*EXERCISE REQUIREMENTS:* Find each line below that includes "pose", then copy it.

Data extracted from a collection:

►

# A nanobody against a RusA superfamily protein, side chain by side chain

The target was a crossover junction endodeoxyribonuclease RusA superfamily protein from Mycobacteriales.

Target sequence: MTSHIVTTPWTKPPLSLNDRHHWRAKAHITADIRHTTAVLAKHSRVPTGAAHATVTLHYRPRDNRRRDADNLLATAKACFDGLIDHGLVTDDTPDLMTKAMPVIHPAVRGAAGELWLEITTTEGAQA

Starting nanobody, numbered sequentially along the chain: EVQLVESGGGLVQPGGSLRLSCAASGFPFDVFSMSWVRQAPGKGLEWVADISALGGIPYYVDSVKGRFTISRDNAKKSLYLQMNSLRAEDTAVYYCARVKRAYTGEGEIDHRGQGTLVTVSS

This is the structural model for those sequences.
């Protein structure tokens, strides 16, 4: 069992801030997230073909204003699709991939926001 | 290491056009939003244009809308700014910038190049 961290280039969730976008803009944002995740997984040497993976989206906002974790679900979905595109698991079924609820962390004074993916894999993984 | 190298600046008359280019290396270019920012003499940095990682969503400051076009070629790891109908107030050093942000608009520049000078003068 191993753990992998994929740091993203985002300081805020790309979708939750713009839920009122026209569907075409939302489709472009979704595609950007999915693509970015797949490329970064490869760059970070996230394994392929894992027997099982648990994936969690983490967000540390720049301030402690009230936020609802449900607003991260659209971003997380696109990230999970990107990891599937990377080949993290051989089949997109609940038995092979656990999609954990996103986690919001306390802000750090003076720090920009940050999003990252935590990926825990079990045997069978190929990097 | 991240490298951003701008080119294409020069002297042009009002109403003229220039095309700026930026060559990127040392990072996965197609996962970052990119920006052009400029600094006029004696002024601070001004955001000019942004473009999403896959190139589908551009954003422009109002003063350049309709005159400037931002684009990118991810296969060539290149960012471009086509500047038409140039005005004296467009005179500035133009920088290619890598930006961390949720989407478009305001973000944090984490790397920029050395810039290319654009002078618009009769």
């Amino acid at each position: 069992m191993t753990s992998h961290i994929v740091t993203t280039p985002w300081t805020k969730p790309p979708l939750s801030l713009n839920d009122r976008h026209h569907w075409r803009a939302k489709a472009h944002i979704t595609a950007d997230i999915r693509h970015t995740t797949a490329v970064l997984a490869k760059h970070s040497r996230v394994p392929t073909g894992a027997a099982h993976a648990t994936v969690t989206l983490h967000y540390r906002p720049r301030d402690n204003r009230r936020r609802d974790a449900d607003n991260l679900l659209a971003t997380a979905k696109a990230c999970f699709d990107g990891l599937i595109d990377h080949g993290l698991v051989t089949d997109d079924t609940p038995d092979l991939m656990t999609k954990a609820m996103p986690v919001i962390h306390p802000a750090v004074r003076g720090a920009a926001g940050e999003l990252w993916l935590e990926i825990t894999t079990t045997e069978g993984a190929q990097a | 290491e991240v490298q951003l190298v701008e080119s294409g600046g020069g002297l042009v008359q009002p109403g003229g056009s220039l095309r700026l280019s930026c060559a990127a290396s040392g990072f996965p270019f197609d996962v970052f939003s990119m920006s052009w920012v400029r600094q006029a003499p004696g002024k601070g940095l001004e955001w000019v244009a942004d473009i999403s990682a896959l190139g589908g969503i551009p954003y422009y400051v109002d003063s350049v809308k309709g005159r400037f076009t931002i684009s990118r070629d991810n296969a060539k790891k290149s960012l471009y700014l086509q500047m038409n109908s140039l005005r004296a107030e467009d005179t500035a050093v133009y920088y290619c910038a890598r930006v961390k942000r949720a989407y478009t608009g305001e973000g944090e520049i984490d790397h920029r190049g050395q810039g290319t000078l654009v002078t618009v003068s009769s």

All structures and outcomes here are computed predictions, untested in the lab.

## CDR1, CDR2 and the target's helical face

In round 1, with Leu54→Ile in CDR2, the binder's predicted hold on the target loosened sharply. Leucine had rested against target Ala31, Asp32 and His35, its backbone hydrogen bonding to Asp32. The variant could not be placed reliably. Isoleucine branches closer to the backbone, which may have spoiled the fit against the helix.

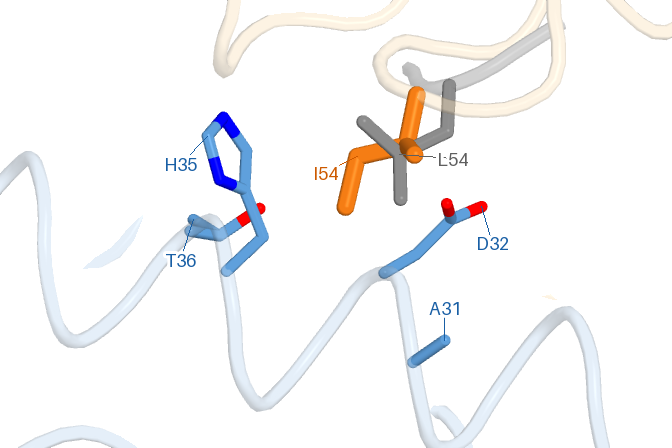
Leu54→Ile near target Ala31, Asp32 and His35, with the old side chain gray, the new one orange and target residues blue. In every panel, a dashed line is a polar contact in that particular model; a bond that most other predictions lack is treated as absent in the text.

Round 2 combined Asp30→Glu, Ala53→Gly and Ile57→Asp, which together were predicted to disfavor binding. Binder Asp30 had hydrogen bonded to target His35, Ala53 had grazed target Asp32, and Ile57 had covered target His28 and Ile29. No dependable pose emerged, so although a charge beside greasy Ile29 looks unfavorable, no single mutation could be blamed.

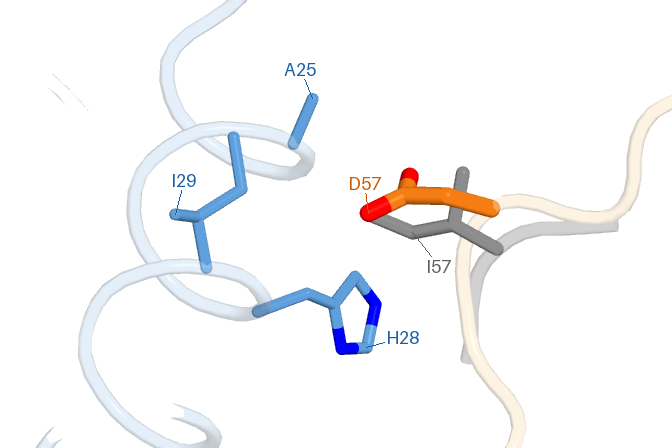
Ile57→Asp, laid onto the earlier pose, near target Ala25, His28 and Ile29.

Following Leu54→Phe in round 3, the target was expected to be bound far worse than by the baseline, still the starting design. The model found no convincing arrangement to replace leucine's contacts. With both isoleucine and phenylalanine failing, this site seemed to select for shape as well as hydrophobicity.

◄

*ANSWER TO THE EXERCISE:*
Round 2 combined Asp30→Glu, Ala53→Gly and Ile57→Asp, which together were predicted to disfavor binding. Binder Asp30 had hydrogen bonded to target His35, Ala53 had grazed target Asp32, and Ile57 had covered target His28 and Ile29. No dependable pose emerged, so although a charge beside greasy Ile29 looks unfavorable, no single mutation could be blamed.
Ile57→Asp, laid onto the earlier pose, near target Ala25, His28 and Ile29.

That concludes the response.